In the records that follow, find the line containing "I29→Q was predicted" and the line containing "## Trial 6: G28→K/V48→L", then transcribe both and every line between them exactly, omitting pictures.

Collected data
______________________________

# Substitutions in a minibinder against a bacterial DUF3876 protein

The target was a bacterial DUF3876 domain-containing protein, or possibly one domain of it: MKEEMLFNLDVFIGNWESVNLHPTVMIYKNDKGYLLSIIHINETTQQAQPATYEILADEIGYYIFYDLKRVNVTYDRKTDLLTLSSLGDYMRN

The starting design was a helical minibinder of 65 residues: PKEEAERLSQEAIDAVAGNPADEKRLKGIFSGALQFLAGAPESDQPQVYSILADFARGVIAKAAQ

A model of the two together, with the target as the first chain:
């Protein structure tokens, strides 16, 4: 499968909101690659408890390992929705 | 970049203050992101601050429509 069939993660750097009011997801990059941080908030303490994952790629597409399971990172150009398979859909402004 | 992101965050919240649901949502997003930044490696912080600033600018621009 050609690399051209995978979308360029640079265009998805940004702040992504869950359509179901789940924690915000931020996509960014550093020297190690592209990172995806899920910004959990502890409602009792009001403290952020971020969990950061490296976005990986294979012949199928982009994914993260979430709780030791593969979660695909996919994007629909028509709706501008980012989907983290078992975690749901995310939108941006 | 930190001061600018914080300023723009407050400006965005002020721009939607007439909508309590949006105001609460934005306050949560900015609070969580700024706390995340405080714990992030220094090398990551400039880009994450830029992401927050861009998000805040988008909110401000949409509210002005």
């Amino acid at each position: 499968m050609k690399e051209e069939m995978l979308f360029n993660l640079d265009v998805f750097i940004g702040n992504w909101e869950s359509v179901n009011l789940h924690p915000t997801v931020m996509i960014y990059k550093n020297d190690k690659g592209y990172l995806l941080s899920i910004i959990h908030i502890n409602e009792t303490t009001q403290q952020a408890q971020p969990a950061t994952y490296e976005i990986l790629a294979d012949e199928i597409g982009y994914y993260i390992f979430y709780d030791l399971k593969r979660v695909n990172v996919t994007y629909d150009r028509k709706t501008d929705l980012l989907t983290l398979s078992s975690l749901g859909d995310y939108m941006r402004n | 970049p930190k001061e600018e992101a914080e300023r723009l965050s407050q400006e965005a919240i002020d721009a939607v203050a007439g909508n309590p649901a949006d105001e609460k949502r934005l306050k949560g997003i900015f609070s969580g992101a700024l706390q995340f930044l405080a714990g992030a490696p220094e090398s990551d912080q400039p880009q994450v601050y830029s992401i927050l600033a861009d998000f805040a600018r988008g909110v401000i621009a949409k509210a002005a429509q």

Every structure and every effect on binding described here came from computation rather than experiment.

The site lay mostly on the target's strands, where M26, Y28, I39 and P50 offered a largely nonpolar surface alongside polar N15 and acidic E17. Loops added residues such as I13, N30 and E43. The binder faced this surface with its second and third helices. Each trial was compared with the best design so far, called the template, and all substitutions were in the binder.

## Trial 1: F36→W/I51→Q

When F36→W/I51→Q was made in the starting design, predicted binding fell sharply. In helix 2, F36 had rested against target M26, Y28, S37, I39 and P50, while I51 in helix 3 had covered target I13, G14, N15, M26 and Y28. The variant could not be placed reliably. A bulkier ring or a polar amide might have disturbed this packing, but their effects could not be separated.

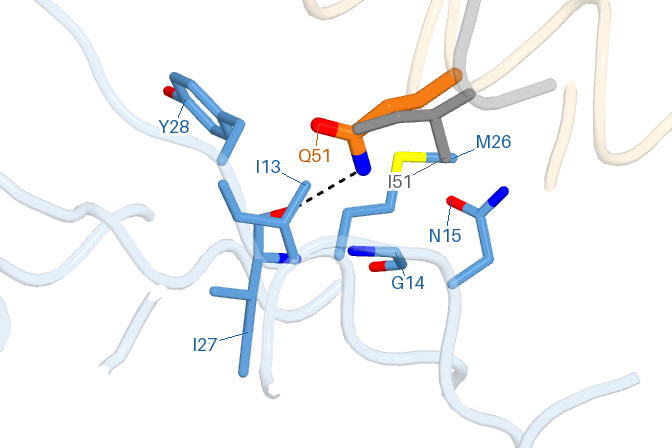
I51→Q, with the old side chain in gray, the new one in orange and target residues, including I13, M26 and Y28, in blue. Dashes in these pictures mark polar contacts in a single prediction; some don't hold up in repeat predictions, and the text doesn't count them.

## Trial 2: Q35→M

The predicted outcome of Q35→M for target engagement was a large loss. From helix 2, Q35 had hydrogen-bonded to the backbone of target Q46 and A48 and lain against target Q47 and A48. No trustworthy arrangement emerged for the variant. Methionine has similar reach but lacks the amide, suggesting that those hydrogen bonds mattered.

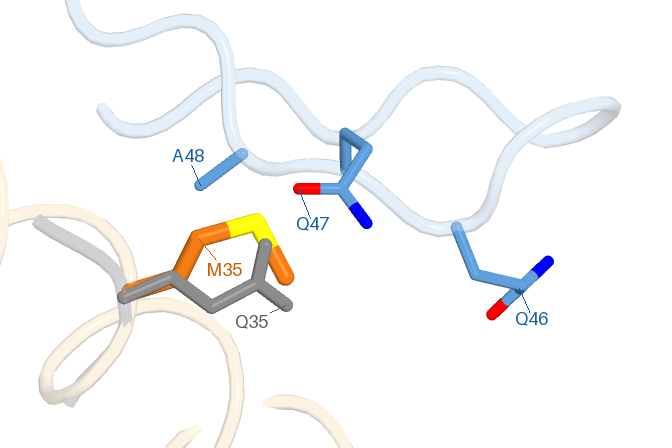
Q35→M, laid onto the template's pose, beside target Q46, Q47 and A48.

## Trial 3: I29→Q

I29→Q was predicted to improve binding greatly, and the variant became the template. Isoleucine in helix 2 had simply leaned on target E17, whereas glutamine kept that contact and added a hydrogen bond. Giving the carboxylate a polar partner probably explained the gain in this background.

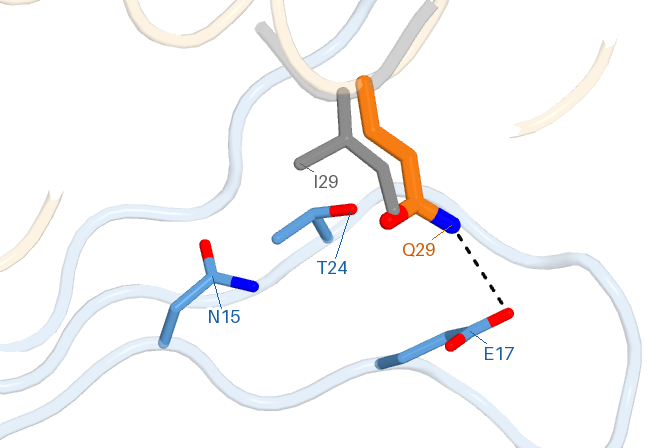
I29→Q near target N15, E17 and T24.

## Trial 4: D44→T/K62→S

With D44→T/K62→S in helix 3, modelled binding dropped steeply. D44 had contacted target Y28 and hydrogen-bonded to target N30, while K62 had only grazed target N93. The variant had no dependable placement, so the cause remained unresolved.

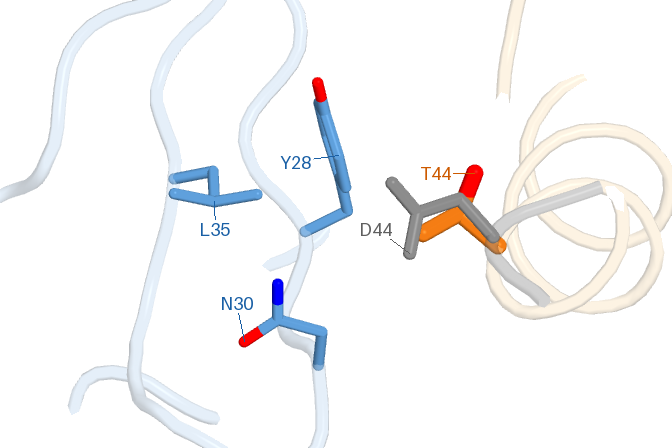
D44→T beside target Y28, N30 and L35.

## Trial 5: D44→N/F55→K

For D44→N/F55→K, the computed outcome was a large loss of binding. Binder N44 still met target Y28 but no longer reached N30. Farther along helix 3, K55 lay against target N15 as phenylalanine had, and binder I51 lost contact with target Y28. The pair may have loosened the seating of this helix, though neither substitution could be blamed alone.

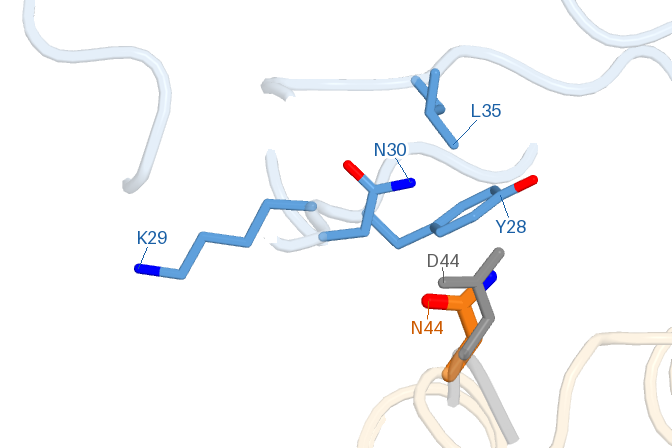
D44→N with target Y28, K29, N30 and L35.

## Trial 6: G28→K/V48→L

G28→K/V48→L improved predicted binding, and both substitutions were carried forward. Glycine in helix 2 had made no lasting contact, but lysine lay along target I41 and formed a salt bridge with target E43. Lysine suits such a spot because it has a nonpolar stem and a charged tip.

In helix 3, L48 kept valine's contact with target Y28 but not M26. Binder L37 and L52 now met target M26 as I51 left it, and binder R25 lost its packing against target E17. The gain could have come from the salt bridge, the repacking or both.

______________________________

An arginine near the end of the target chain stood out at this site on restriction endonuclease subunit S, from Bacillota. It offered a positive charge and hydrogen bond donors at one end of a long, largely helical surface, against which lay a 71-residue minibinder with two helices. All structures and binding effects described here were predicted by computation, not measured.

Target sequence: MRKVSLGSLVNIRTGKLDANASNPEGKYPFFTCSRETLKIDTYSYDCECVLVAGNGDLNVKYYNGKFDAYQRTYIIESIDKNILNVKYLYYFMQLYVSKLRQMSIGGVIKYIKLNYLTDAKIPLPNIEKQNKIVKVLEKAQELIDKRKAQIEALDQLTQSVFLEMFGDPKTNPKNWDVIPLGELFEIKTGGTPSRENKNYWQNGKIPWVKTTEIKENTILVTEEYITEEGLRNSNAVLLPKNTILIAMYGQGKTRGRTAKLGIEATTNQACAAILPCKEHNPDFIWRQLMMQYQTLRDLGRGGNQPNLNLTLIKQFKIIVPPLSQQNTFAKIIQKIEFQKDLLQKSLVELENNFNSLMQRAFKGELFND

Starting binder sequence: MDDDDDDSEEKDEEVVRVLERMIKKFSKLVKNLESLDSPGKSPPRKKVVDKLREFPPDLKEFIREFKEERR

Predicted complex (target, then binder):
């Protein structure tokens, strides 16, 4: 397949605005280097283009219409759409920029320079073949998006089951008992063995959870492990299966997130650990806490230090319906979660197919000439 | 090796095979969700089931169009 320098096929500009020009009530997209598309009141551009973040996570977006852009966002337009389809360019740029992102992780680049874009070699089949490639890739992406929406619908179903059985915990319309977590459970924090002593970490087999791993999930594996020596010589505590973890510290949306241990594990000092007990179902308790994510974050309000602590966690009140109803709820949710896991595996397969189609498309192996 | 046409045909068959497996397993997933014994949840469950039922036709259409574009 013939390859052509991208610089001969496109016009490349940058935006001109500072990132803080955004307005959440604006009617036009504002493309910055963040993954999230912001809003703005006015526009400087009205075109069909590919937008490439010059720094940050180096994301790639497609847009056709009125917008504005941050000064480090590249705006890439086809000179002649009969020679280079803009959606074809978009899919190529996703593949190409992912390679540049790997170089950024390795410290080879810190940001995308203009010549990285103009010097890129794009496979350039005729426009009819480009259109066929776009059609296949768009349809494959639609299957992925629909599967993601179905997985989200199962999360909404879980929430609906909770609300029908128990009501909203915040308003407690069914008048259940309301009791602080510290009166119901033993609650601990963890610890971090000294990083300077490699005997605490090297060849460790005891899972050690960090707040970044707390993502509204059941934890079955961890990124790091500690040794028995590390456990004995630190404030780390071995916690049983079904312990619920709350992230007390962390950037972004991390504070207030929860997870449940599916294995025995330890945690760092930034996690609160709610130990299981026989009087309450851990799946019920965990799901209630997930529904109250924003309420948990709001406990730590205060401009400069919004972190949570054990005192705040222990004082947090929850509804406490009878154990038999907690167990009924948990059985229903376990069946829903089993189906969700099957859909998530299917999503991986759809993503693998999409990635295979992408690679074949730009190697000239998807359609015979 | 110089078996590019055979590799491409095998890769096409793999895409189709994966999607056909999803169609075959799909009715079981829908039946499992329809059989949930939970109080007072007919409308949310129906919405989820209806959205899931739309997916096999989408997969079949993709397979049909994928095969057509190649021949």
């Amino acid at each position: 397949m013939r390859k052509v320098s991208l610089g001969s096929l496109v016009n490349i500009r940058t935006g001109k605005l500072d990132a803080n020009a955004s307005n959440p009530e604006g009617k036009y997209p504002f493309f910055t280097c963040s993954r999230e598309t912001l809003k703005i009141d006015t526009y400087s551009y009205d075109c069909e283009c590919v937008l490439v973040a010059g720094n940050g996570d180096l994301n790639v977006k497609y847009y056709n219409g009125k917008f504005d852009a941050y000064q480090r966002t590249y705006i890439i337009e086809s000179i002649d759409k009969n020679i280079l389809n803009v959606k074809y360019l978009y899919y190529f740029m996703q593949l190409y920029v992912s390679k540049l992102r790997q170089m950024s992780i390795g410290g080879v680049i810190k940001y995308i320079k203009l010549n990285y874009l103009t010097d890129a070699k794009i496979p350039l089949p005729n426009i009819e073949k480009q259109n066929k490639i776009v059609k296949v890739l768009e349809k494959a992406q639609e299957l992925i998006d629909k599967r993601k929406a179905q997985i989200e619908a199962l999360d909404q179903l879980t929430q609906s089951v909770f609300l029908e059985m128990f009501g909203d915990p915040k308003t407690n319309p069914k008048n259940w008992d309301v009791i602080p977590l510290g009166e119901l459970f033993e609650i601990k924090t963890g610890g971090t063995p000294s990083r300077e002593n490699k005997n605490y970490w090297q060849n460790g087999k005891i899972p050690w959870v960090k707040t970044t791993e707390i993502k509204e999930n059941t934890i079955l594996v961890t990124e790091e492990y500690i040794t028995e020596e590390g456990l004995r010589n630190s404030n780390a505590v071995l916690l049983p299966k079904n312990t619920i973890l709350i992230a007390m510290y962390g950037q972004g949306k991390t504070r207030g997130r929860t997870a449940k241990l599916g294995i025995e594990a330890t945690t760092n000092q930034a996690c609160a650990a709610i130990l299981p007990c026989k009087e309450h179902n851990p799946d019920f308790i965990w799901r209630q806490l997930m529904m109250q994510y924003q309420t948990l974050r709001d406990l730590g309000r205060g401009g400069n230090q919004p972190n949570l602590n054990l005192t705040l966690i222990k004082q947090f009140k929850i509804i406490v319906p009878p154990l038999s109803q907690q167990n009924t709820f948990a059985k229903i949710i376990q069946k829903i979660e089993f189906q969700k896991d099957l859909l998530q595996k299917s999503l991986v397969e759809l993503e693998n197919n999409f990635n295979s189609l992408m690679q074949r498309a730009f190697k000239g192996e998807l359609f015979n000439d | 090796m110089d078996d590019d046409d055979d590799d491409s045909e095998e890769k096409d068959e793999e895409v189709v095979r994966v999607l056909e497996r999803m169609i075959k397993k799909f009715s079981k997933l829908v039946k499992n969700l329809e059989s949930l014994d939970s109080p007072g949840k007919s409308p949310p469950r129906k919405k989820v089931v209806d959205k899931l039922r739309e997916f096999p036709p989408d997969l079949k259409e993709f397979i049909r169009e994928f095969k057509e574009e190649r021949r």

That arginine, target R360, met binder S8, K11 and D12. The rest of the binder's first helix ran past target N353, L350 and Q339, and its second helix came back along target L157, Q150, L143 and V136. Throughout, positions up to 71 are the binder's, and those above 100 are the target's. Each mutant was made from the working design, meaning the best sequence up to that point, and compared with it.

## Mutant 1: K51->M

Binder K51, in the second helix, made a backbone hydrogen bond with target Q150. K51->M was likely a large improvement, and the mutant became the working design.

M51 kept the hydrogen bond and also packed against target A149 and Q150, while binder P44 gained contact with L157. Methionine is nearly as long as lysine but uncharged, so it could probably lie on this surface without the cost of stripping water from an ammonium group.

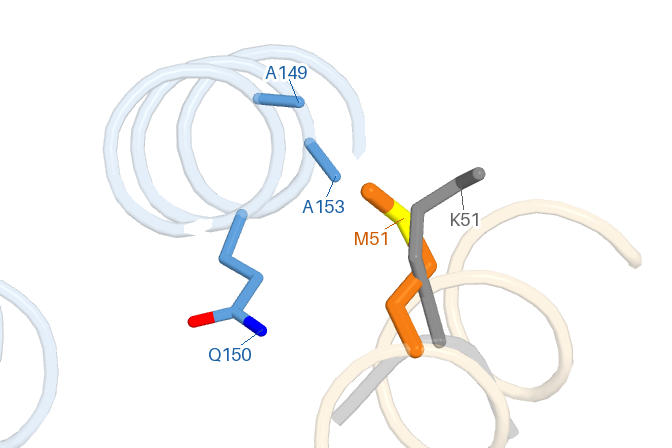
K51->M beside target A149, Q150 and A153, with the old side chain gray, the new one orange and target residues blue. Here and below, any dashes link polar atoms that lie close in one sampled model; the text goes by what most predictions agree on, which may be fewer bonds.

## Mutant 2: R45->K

______________________________

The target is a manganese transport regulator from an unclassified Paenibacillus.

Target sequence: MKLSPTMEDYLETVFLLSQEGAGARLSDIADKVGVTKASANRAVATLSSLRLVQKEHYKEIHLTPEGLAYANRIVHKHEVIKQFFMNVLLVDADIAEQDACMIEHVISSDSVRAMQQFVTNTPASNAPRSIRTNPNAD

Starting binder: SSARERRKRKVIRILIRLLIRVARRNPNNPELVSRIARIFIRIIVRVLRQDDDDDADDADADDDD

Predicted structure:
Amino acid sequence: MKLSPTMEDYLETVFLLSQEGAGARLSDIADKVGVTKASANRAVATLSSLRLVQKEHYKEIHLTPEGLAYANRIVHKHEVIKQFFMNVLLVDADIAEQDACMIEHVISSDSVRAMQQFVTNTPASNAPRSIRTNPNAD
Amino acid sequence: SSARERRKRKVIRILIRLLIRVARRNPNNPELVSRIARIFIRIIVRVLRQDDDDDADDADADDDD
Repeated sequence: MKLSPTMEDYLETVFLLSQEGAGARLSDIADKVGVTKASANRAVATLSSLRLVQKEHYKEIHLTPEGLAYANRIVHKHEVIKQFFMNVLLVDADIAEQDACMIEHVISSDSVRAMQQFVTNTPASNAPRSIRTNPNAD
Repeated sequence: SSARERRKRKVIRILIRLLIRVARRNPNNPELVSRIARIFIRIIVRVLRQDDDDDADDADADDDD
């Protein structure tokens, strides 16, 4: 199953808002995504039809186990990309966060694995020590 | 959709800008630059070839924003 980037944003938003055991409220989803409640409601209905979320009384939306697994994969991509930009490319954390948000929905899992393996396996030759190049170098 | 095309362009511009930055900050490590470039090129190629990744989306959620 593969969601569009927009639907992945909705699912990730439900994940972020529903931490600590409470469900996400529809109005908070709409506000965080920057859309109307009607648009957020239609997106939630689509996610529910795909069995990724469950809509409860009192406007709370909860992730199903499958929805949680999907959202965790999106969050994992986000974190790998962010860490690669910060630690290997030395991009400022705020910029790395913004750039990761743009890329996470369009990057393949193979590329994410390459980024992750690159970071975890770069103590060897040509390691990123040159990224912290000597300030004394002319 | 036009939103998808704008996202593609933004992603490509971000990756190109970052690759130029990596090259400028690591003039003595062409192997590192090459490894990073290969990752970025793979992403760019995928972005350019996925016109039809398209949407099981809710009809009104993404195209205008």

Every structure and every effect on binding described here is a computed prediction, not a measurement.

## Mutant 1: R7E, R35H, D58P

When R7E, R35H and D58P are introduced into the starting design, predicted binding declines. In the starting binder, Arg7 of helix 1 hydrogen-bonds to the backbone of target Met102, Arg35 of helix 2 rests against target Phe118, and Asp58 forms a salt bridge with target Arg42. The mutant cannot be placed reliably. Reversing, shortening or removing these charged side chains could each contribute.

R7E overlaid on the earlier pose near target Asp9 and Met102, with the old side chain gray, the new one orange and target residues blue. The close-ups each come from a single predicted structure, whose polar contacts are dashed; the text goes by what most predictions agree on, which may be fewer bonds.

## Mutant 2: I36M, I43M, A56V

______________________________

OUTPUT FOR THIS EXERCISE
I29→Q was predicted to improve binding greatly, and the variant became the template. Isoleucine in helix 2 had simply leaned on target E17, whereas glutamine kept that contact and added a hydrogen bond. Giving the carboxylate a polar partner probably explained the gain in this background.

I29→Q near target N15, E17 and T24.

## Trial 4: D44→T/K62→S

With D44→T/K62→S in helix 3, modelled binding dropped steeply. D44 had contacted target Y28 and hydrogen-bonded to target N30, while K62 had only grazed target N93. The variant had no dependable placement, so the cause remained unresolved.

D44→T beside target Y28, N30 and L35.

## Trial 5: D44→N/F55→K

For D44→N/F55→K, the computed outcome was a large loss of binding. Binder N44 still met target Y28 but no longer reached N30. Farther along helix 3, K55 lay against target N15 as phenylalanine had, and binder I51 lost contact with target Y28. The pair may have loosened the seating of this helix, though neither substitution could be blamed alone.

D44→N with target Y28, K29, N30 and L35.

## Trial 6: G28→K/V48→L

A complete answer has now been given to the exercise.